Nous voici donc au cœur du film : le rapport entre un deuil impossible et un chemin à parcourir. Elsa croit que, sur ce chemin, elle retrouvera son frère, mais il se pourrait qu’au bout du chemin, ce soit sa propre liberté qui s’annonce. Dans l’immédiat, la voix lui fait savoir qu’elle est encore prisonnière, otage. L’échange mérite d’être intégralement restitué : « Qu’est-ce que c’est, un otage? demande la voix qui parle directement dans la tête d’Elsa. Qui est l’otage de qui ? – Mon frère c’est l’otage et vous êtes… des fils de pute. – Nous avons ton frère, on l’utilise pour pouvoir venir, on est les fils de pute. Toi, tu nous as nous, et tu nous utilises pour obtenir ton frère. On est donc les otages, et toi tu es les fils de pute. Et ton frère il t’a vu aussi, et il t’utilise pour pouvoir rentrer. Tu es l’otage, et ton frère … On est tous les otages, et on est tous les fils de pute ». Dans cette circularité où chacun tient l’autre par la barbichette, il y a l’endeuillée (Elsa), le disparu (Frank), et une tierce personne (la voix) qui vient briser la relation directe entre l’endeuillée et le disparu. En devenant l’otage de la voix qu’elle qualifie de fils de pute, Elsa doit accepter une médiation entre elle-même et le spectre qui l’obsède. La voix venue de l’espace qui détient le corps de Frank s’affirme comme entité autonome qui exige en échange de sa restitution qu’Elsa choisisse cinq personnes dans lesquelles elle pourra s’incarner. Cette voix, qui est aussi celle du spectre, introduit une altérité, une extériorité dans la relation. Elsa croit avoir un accès direct à son frère mais à travers la voix, son frère lui dit : « Je ne suis plus ton interlocuteur. En continuant à t’adresser directement à moi, tu me transformes en otage. Tu ne pourras pas avancer sur ton propre chemin sans procéder autrement. Tu dois accepter de renoncer. C’est pourquoi je te demande de sacrifier symboliquement des gens qui sont autour de toi ».

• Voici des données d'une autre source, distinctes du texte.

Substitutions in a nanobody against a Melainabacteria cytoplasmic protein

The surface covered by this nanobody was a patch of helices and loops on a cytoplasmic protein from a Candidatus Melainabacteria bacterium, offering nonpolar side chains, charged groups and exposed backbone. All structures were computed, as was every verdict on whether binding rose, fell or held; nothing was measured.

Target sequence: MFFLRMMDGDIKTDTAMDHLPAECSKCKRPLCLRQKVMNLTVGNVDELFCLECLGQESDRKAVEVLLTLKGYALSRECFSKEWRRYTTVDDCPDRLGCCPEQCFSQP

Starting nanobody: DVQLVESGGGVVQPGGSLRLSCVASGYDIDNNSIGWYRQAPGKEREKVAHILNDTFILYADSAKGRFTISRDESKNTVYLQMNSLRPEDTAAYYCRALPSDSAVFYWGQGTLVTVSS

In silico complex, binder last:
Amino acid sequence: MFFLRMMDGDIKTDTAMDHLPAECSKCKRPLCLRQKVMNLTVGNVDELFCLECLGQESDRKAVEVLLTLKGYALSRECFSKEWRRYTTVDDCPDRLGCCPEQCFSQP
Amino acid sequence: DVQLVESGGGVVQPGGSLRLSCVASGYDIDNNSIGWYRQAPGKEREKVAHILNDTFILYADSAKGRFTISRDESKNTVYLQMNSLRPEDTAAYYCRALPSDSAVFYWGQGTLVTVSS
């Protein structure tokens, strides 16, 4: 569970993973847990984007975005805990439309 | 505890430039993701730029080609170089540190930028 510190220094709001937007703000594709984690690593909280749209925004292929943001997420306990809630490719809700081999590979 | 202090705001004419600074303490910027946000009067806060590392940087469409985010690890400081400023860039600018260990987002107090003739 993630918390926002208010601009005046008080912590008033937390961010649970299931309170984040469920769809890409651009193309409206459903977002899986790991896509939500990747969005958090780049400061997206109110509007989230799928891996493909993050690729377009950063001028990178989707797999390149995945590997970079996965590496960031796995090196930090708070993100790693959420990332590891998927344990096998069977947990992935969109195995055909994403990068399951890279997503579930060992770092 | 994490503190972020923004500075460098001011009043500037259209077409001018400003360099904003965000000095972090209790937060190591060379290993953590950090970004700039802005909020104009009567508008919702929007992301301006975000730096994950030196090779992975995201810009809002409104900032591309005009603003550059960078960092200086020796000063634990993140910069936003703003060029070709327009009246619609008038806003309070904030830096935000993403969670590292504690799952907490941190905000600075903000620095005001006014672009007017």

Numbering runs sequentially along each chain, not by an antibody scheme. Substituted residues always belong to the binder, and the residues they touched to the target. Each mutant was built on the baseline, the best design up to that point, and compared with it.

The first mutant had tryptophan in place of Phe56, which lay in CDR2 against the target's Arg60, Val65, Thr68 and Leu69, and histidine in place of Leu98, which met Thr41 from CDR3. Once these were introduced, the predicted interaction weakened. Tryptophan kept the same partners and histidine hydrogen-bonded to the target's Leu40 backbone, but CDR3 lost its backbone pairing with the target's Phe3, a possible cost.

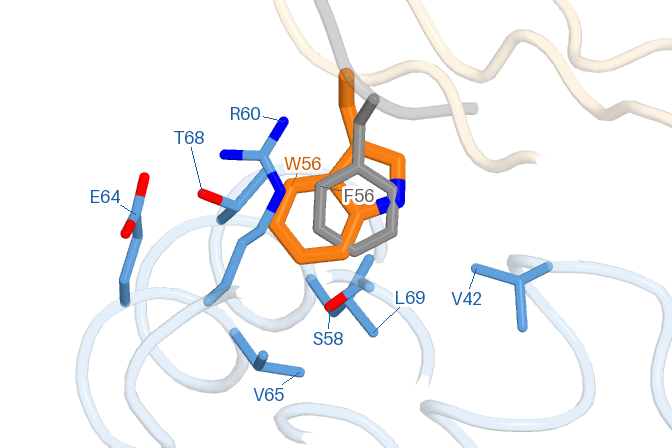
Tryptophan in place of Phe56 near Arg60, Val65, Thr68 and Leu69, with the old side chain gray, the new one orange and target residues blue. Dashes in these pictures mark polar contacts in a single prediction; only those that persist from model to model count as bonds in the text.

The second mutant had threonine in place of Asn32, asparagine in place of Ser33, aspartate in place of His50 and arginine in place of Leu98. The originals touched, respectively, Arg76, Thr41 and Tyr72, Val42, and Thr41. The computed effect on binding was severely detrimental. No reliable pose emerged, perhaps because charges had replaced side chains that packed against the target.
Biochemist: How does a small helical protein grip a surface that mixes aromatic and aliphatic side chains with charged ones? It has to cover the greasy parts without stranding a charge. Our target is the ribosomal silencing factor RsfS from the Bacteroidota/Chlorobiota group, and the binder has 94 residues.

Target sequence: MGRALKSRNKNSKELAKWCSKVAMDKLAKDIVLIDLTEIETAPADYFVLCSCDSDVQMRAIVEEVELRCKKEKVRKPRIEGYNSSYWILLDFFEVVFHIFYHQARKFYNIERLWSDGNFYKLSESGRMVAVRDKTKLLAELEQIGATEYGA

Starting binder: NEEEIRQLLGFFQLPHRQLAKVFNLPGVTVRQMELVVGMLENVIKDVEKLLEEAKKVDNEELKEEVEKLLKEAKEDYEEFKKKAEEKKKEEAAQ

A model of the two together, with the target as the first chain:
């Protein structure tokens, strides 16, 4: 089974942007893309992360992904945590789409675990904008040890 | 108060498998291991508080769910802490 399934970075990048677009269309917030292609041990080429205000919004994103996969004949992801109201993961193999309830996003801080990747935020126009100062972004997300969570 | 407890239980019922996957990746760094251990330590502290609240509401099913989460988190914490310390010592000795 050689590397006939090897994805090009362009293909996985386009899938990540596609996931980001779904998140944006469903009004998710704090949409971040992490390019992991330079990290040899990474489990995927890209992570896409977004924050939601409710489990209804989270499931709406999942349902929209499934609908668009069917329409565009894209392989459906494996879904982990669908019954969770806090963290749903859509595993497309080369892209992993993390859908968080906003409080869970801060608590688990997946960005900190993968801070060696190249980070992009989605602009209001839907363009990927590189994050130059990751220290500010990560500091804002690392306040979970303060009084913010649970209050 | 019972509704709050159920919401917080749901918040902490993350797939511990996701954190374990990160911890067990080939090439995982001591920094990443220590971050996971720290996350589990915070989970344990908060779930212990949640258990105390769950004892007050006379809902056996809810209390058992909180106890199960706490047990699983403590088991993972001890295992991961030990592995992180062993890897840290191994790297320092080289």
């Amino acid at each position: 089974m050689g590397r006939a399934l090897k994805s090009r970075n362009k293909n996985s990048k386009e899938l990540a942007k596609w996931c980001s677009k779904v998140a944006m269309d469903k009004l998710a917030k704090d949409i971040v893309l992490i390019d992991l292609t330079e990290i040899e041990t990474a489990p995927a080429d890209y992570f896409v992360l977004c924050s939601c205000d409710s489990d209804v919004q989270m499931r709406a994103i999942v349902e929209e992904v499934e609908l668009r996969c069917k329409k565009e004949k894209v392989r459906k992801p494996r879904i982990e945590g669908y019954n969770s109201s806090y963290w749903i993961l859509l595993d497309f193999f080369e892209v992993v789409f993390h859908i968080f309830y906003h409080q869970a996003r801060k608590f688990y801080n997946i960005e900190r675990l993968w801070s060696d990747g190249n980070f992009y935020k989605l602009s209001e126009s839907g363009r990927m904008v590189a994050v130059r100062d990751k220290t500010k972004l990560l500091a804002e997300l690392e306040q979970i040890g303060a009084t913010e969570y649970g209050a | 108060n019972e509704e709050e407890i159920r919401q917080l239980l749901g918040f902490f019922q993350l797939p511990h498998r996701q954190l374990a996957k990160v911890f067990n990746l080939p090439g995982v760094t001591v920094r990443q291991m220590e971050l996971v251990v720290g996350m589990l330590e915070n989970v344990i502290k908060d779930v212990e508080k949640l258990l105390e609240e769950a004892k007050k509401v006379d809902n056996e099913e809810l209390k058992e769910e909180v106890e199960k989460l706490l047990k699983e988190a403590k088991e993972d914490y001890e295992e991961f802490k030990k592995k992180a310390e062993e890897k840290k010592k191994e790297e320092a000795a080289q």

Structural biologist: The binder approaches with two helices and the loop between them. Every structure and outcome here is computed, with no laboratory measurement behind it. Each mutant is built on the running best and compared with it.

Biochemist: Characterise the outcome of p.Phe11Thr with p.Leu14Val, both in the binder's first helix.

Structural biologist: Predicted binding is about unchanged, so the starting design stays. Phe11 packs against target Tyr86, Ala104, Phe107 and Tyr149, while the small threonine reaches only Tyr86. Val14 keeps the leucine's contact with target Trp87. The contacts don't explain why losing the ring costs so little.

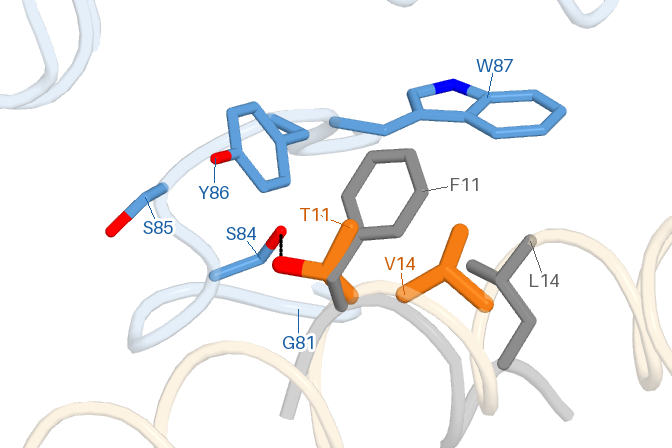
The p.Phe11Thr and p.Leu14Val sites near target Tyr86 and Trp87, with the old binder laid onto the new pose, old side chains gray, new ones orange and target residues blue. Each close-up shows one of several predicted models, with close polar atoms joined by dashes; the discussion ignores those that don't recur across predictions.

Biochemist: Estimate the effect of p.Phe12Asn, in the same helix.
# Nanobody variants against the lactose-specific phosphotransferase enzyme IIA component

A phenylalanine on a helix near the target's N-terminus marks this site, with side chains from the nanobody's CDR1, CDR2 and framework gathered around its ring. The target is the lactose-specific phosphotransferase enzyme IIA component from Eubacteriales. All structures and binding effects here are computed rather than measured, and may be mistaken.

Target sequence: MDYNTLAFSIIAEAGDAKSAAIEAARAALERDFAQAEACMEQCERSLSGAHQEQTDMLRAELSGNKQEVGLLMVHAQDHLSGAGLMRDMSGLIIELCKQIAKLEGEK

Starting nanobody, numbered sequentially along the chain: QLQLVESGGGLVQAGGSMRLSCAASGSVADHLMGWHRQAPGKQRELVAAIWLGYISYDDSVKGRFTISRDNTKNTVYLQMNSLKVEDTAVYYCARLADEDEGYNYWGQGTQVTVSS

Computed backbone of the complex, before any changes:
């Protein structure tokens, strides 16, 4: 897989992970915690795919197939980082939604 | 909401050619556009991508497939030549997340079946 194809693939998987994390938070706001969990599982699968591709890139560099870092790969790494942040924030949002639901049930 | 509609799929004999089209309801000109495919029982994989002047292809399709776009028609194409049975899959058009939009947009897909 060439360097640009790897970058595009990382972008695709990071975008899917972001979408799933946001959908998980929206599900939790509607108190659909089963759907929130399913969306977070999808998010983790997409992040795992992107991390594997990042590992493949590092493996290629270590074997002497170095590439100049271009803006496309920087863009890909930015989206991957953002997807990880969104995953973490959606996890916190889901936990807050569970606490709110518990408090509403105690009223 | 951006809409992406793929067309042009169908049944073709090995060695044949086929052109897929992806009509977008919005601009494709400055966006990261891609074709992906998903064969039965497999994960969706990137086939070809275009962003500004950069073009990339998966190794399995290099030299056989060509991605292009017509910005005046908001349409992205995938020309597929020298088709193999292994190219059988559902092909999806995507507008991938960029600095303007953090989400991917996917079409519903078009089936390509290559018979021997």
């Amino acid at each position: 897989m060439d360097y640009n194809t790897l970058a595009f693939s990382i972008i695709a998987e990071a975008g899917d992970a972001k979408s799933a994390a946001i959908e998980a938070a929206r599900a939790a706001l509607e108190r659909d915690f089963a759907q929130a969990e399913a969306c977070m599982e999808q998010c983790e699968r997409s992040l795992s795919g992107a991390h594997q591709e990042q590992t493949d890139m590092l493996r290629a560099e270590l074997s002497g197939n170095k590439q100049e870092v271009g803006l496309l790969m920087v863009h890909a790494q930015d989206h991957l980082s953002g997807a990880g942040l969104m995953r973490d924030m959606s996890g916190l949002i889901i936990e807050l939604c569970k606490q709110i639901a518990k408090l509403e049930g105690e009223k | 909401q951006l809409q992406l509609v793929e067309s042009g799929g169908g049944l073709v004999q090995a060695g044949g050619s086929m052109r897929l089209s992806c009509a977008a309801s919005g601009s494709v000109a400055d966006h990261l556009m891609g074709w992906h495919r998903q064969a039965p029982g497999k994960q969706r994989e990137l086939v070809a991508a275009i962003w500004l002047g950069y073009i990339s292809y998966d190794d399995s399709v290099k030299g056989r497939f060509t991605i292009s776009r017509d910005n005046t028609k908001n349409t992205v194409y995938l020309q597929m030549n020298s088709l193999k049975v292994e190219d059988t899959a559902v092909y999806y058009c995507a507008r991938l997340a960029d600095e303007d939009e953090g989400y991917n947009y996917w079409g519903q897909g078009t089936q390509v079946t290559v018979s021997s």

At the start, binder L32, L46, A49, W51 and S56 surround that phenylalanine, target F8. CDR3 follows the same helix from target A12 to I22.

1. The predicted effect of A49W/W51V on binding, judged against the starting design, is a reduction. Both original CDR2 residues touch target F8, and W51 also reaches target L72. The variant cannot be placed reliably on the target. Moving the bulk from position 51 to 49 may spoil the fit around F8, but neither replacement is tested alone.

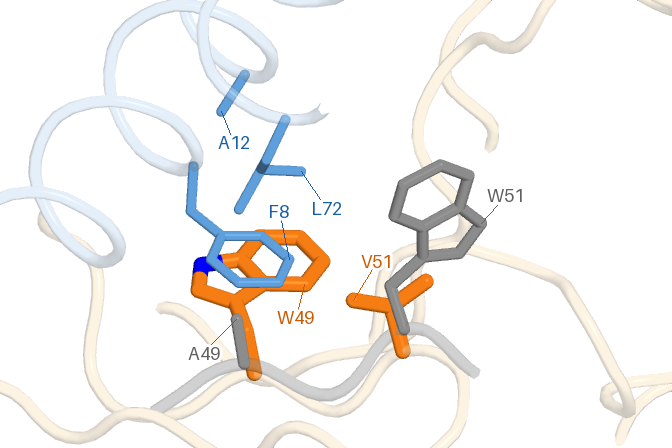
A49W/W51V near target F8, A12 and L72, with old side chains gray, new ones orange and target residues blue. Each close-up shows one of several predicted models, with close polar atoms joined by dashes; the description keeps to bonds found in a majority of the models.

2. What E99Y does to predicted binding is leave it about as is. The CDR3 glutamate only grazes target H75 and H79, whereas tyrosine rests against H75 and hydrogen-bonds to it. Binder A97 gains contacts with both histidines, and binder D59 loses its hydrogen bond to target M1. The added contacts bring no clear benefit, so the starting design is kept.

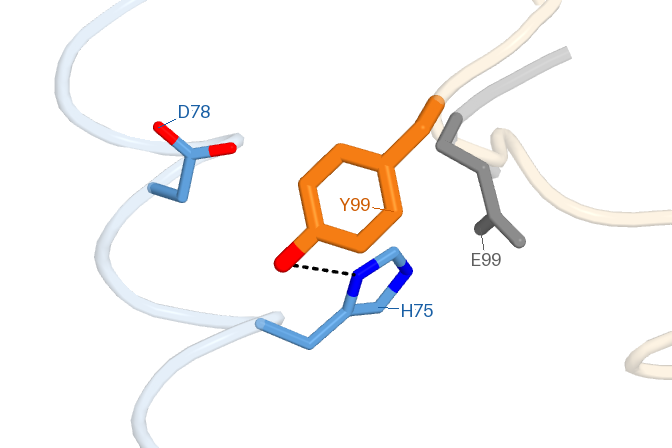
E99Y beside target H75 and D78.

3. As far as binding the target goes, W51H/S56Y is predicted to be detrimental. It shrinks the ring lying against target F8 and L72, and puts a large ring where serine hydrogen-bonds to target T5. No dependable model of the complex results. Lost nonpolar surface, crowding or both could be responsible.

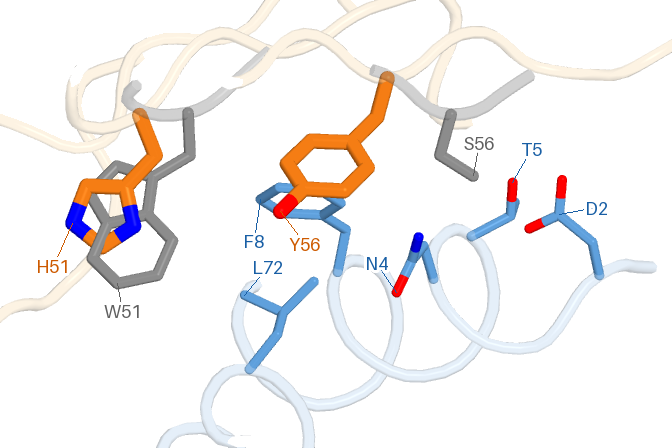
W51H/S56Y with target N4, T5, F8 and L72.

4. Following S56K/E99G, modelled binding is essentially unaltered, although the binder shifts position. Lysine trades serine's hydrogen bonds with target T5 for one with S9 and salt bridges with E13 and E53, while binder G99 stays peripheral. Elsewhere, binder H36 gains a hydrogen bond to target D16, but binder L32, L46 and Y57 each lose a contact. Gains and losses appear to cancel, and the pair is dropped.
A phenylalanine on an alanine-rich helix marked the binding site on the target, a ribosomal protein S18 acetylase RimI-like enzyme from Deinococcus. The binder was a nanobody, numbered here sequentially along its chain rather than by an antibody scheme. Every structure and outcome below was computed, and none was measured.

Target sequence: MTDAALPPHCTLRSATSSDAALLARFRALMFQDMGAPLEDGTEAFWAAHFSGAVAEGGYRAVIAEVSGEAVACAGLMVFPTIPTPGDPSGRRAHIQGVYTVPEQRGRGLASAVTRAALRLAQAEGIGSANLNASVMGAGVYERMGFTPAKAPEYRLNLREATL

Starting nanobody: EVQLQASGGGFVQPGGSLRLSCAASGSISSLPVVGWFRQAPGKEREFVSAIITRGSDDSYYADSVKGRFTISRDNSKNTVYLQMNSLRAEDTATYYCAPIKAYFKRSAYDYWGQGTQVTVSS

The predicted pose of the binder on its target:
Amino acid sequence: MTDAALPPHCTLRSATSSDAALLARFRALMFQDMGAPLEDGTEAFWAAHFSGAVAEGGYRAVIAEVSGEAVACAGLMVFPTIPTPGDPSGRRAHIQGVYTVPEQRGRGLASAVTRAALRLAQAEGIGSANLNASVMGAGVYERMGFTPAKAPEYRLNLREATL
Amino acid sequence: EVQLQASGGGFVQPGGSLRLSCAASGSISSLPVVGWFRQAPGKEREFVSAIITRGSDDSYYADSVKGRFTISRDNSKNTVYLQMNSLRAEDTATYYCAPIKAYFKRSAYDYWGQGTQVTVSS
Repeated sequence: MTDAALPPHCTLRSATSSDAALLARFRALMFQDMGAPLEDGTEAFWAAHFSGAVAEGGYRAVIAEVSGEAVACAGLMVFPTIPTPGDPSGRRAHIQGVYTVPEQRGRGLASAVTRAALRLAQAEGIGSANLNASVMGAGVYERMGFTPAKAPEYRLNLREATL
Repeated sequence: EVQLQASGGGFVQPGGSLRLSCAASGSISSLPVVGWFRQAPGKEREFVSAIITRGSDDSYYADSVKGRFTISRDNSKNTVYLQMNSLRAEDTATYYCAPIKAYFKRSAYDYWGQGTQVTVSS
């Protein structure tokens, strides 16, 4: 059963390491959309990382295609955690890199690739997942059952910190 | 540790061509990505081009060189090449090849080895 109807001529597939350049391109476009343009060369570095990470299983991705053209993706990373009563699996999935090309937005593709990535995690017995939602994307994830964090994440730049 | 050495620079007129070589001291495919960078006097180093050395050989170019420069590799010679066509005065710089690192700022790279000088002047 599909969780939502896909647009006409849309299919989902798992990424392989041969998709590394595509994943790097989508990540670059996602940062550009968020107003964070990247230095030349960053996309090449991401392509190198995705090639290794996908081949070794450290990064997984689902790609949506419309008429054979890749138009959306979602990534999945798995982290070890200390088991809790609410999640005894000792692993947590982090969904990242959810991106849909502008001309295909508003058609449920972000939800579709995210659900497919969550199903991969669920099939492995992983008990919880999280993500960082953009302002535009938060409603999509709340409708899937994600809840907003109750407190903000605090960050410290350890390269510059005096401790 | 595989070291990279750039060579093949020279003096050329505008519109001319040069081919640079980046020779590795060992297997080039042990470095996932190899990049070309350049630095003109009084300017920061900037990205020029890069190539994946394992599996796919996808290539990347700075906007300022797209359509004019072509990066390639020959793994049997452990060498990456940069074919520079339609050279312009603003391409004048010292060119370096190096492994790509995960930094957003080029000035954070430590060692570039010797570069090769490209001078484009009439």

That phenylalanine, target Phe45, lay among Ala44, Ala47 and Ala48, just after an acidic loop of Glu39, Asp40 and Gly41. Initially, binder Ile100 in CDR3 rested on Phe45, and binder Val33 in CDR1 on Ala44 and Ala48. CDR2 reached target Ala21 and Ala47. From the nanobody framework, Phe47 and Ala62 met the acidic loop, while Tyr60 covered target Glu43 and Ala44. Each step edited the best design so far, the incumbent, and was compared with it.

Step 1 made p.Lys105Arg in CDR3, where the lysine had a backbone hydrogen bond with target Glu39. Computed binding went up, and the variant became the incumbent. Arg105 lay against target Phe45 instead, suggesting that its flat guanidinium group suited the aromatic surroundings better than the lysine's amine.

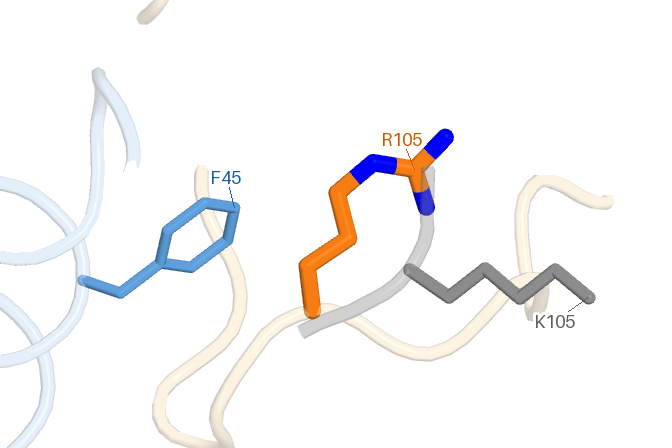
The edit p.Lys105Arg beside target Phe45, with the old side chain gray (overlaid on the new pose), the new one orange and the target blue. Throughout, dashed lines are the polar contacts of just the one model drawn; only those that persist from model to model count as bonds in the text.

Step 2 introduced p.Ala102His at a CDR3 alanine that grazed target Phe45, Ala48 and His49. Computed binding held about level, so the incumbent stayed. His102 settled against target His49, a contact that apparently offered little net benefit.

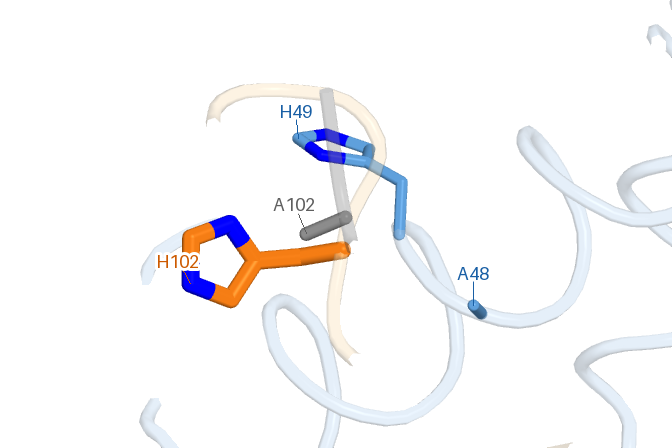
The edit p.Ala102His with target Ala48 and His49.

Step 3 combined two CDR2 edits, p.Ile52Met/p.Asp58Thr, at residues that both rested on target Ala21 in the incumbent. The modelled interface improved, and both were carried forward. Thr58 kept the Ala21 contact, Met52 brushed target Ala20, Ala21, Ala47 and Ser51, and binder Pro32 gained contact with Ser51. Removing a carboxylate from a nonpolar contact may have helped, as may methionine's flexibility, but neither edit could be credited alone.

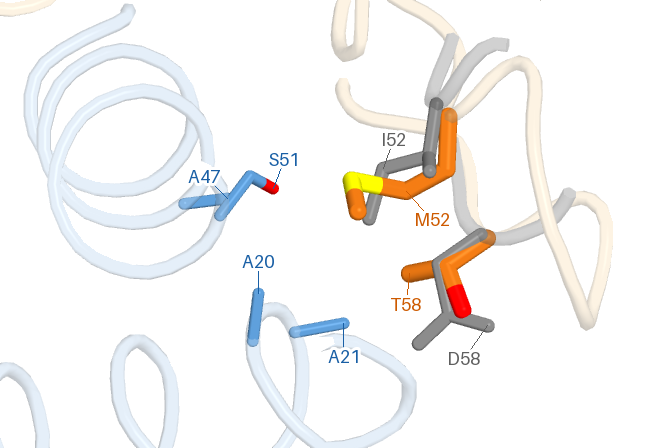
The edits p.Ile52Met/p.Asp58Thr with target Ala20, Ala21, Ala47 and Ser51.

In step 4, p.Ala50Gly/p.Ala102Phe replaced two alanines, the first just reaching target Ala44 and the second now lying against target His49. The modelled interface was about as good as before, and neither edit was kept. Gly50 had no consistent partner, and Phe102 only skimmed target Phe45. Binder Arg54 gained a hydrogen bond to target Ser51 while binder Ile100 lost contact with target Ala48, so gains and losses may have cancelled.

Dans la forêt, Elsa s’arrête près d’un grand arbre. « Ton frère est juste là, derrière cet arbre ». Il faut qu’elle le coupe, le sacrifie. Elle entre alors dans la logique de la voix : sacrifier des personnes qu’elle aime. Celui qu’elle n’aime pas, qui tente de la violer, ne fait pas l’affaire. En offrant à la voix médiatrice des gens qu’elle aime, elle sacrifie aussi sa toute-puissance. Ce qui s’ouvre alors pour elle est un autre chemin, imprévu. Le film a moins pour thème la science-fiction (qui n’est qu’un prétexte) que le deuil. Comment faire un pas au-delà, transformer ou transmuer une perte irrémédiable ? Aucun des membres de sa famille n’a réussi, ni son père, ni sa mère, ni son petit frère Vincent. Elle-même souffre de n’avoir pas de projet, en-dehors du dessin qu’elle pratique compulsivement. Le film décrit le moment de l’effectuation du deuil. Elle errait devant la statue de son frère, dont la voix dit : Il faut que tu ailles errer ailleurs. En échange de trois vieux, un jeune bûcheron et une fille isolée, elle entre dans un autre type de transaction. L’échange est honteux : la peine de l’un contre la peine de l’autre. Elle se sent coupable, surtout pour le bûcheron qui a lui-même un frère qui devra en faire le deuil, mais tant pis, il faut avancer, elle lâche dans la nature le frère du bucheron qui lui non plus n’a pas de projet précis pour son avenir. À ce moment s’arrête le système transactionnel. Tout se passe comme si, en respectant le vœu de son frère, elle avait définitivement remboursé sa dette. Elle peut courir sur son chemin à elle, celui des projets, ses projets. Son deuil ne réussit pas à la manière freudienne (identification à l’autre), mais avance à la manière derridienne, celle qui ouvre une voie à venir sans nier l’impossibilité d’un deuil définitif. Elle arrêtera de barbouiller la statue de son frère et la laissera tranquille, tout en l’emportant, le portant avec elle. Puisqu’elle ne peut pas vivre dans un monde qui ne contiendrait pas son frère, elle ouvrira un monde sans lui mais pas sans son spectre2. En prenant le risque d’abattre l’arbre qui barre le chemin (en l’occurrence le risque du viol), elle déborde la question de la perte, de la castration. Une défloration symbolique3 aura ouvert un chemin. 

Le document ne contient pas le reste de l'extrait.